In fact the civil war is getting worse by the day. Food is short in parts of the country. A quarter of the population would starve without government rations. Many Iraqis are ill because their only drinking water comes from the highly polluted Tigris and Euphrates rivers.

Nowhere in Mr Blair’s statement was any admission of regret for reducing Iraq to a wasteland from which 2 million people have fled and 1.5 million are displaced internally.

Nadia al-Mashadani, a Sunni woman with four children, was forced from her house in the Hurriya district of Baghdad under threat of death by Shia militiamen on 25 December. She was not allowed to take any possessions and is living with her family in a small room in a school in a Sunni neighbourhood. She told The Independent: “They promised us freedom and now we find ourselves like slaves: no rights, no homes, no freedom, no democracy, and not enough strength to say a word.” Like many Sunni she believed the US had deliberately fomented sectarian hatred in Iraq to keep control of the country.

Mr Blair’s description of Iraq might have been of a different country from that in which Mrs Mashadani is trying to survive. He dodged the question of why Britain can reduce its forces in Iraq below 5,000 by late summer at the same time as the US is sending a further 21,500 soldiers as reinforcements.

He stressed that the situation where British troops are based around Basra is very different from Baghdad and central Iraq where the bulk of US forces are concentrated.

The speed of the reduction in British forces in southern Iraq will be slower than many senior British officers had privately urged. Mr Blair said “the UK military presence will continue into 2008”. But long before then almost all the remaining British forces will be located at Basra air base and act in support of Iraqi military and police units.

Mr Blair gave the impression that the presence of US and British forces is popular among Iraqis. In fact an opinion poll cited by the bipartisan Baker-Hamilton report of senior Democrats and Republicans in Washington showed that 61 per cent of Iraqis favour armed attacks on US and British forces.

Even as Mr Blair was speaking there were bitter divisions within Iraq over the alleged rape of a Sunni woman in Baghdad by three members of the Shia-dominated security forces last Sunday. The predominantly Shia government denounced the alleged rape victim, claimed she was lying and commended the three officers she accused of raping her. Although UN figures show that almost 3,000 Iraqis are murdered by sectarian killers every month, the alleged gang-rape has the capacity to move the country more deeply into a civil war.

Mr Blair painted a picture of Iraq in which political and economic progress is only being hampered by mindless terrorists. He claimed that the aim of these groups was “to prevent Iraq’s democracy from working”. But one of the main problems is that the constitution and two elections in 2005 have embedded differences between Sunni, Shia and Kurds.

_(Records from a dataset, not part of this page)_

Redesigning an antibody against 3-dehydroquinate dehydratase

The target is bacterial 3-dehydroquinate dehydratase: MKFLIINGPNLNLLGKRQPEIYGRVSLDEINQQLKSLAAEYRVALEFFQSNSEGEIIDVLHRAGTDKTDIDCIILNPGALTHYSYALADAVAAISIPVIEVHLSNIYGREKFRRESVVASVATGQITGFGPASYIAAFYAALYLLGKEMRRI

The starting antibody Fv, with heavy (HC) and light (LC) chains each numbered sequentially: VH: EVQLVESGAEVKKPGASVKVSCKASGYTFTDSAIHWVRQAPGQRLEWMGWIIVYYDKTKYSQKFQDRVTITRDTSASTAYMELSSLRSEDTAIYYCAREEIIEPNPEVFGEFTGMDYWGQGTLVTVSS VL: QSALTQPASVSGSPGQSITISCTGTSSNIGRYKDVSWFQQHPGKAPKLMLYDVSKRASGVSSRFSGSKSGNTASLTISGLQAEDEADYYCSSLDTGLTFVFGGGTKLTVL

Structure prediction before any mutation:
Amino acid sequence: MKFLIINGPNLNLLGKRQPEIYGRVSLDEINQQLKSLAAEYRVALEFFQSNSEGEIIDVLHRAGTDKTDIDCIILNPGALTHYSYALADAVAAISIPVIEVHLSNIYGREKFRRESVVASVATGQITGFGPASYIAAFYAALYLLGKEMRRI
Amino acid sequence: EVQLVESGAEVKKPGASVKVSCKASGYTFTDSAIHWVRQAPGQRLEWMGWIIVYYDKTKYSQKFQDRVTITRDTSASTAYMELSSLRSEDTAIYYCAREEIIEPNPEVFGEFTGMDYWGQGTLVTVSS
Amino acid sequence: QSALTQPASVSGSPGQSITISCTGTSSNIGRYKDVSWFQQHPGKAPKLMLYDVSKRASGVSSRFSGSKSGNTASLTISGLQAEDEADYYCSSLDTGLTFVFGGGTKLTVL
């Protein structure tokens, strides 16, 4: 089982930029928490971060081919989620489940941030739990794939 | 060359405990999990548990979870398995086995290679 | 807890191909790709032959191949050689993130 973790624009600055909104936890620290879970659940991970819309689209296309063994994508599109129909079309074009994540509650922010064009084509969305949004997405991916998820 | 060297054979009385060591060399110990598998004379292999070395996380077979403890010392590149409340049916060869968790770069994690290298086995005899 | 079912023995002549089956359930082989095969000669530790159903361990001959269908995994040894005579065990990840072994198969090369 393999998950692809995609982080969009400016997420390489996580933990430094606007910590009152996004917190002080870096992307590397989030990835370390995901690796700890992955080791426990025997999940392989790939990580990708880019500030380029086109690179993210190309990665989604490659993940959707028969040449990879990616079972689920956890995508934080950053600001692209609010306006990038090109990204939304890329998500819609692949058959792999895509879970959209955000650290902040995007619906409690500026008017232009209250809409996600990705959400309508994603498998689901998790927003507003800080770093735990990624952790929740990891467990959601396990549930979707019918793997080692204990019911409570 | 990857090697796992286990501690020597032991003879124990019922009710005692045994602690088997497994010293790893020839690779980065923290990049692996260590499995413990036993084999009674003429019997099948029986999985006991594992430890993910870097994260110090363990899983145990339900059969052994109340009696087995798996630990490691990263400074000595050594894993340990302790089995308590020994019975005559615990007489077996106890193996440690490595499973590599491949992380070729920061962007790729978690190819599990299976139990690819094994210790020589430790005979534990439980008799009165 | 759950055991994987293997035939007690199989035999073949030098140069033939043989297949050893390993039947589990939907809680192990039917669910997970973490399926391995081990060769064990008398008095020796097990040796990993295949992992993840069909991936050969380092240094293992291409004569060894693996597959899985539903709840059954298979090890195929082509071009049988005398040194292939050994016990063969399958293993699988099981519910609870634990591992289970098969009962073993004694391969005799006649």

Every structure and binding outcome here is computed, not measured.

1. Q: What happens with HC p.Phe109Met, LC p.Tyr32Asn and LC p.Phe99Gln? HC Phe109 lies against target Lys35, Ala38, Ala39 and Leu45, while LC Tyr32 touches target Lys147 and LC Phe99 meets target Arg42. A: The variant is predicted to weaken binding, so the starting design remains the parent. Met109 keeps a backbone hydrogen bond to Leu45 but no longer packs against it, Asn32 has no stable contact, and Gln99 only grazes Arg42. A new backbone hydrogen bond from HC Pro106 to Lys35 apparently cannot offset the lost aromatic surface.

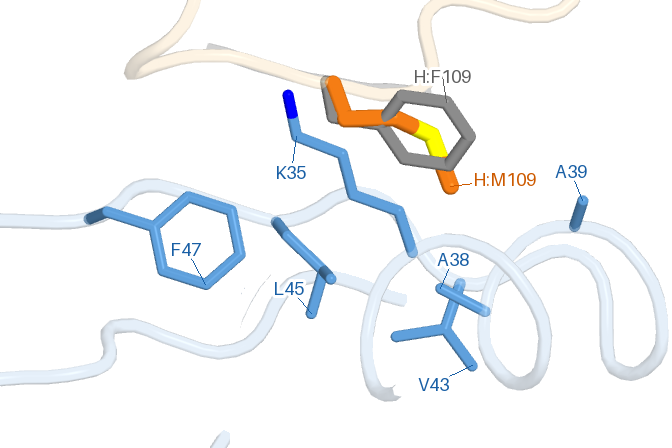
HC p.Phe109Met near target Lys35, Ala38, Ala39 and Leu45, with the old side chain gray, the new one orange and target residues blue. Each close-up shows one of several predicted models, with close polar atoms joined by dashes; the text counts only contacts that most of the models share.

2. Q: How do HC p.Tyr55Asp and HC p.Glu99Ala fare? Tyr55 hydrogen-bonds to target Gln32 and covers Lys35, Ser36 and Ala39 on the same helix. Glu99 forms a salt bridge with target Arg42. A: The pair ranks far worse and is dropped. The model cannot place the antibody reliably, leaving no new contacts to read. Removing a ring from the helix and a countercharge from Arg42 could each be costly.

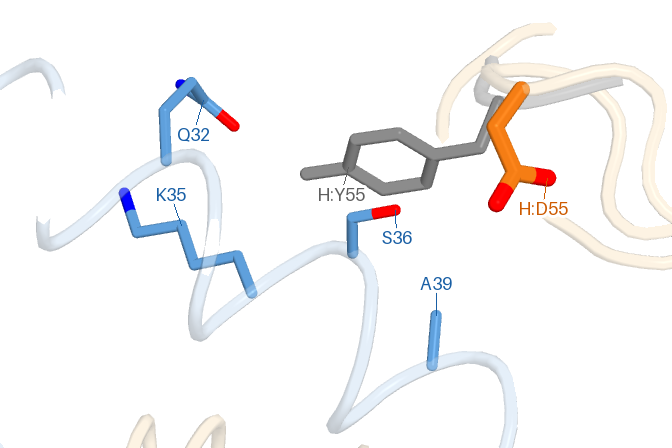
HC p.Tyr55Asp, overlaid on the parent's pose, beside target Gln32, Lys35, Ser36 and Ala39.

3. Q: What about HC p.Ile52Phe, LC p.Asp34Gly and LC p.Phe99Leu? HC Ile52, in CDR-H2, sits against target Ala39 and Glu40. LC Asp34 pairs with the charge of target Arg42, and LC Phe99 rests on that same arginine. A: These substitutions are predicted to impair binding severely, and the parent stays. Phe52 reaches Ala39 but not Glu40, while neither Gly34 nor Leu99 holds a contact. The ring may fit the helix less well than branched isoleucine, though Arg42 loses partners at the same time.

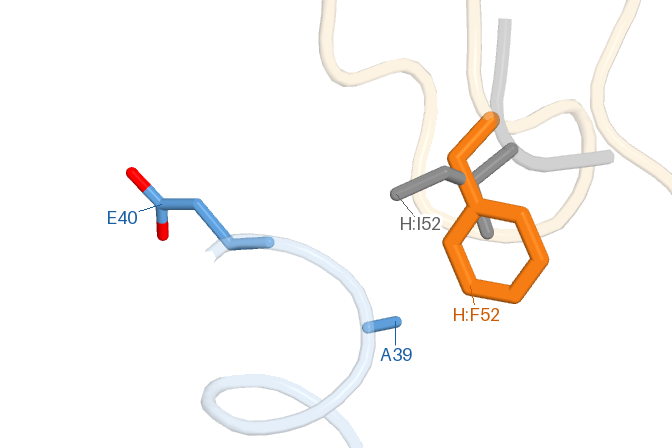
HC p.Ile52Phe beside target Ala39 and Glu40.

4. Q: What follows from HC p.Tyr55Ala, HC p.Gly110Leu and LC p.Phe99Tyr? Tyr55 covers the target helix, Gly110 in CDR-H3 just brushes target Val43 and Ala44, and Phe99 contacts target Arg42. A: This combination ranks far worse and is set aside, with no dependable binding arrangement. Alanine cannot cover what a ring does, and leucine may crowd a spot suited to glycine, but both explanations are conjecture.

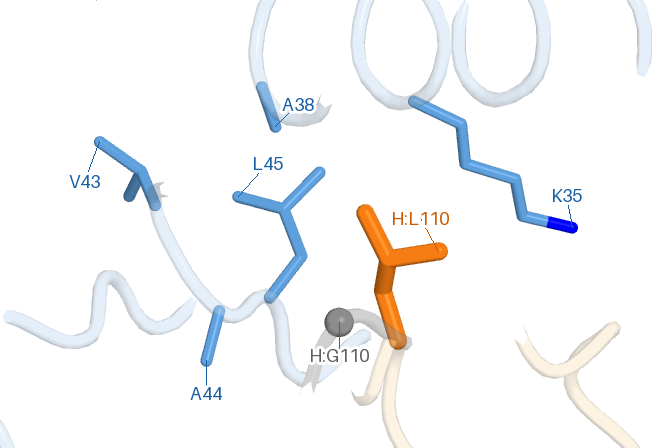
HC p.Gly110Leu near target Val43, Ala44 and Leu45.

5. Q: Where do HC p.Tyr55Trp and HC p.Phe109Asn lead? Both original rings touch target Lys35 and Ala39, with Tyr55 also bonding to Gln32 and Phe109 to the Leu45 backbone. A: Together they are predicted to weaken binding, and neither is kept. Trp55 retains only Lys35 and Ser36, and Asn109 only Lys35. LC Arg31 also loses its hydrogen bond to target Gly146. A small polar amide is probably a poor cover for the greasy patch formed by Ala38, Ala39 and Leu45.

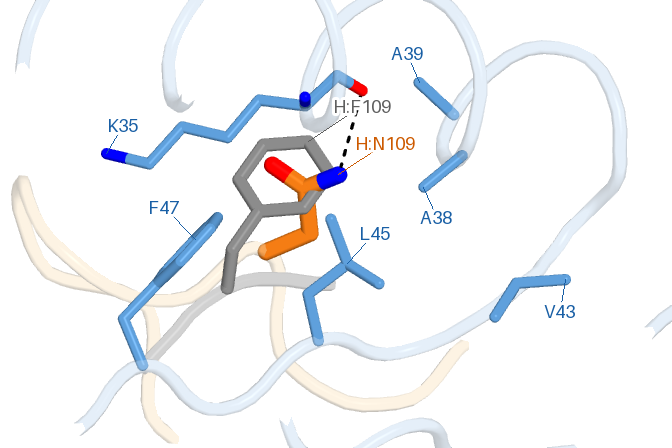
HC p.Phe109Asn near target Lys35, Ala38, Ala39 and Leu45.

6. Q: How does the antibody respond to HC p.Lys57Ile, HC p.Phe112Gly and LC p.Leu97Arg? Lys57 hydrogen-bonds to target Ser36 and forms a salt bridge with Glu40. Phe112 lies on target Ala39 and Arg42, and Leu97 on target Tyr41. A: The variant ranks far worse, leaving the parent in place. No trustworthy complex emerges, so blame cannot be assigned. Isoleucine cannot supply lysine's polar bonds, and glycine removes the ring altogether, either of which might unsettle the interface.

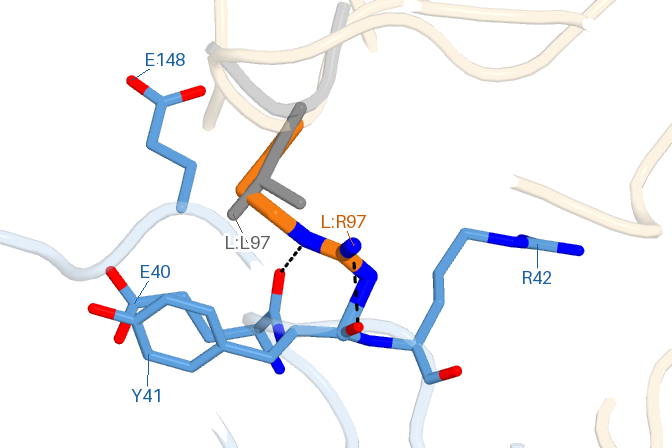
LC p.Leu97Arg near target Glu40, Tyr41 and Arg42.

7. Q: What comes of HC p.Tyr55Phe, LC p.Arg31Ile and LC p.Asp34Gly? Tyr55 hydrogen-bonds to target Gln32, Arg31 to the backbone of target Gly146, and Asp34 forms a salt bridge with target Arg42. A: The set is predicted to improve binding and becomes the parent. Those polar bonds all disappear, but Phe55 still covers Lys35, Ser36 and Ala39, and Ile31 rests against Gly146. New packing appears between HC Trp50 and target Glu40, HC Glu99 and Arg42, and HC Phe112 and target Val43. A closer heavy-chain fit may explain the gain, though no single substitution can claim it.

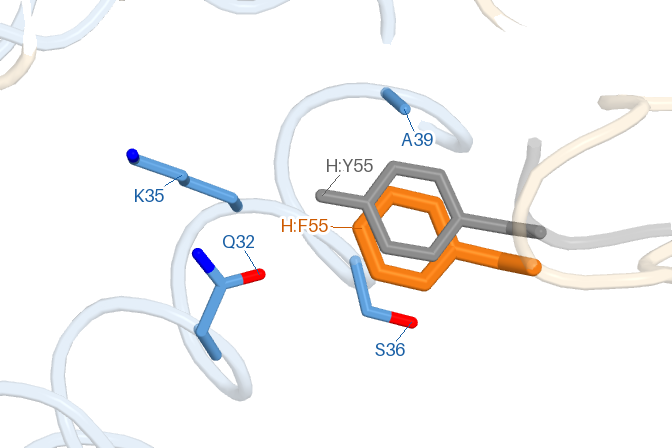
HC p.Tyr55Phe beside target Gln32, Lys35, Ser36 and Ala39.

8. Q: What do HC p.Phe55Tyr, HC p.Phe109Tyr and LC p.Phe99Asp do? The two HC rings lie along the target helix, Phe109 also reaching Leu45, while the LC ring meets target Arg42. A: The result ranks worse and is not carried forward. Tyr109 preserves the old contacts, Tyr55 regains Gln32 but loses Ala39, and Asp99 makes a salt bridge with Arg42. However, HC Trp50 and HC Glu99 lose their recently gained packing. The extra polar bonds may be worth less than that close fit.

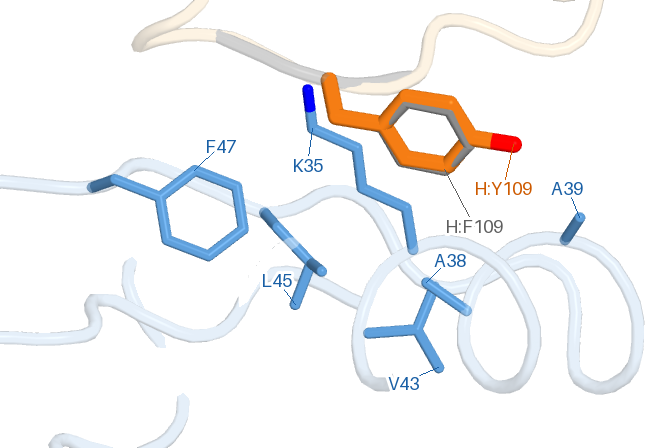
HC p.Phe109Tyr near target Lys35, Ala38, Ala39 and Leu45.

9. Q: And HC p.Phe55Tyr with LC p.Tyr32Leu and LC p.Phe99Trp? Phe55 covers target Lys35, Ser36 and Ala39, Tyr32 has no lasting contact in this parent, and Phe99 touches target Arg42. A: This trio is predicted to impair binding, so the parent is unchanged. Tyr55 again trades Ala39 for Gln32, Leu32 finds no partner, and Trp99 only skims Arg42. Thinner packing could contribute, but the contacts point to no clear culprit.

The Prime Minister said there were 130,000 soldiers in the Iraqi army and 135,000 in the police force. He showed only limited appreciation, however, of the extent to which these forces are allied to the Shia militias or the Sunni insurgents.

US government officials were putting on a brave face yesterday in reacting to the drawdown of British troops in Iraq. US spokesman still refer to “the coalition” but it is now a very small group of countries. The largest group after the British contingent is 2,300 soldiers from South Korea. Denmark announced yesterday that it would withdraw its 470 soldiers by August.

The government of prime minister Nouri al-Maliki is being torn apart by conflicting pressures from the US and its own Shia supporters. The US has considered forcing him out of office but any succeeding government might be closer to the US but would have limited popular support. Meanwhile Mr Maliki has complained that, for all the coalition talk of respecting Iraqi sovereignty, he cannot move a company of soldiers without US permission.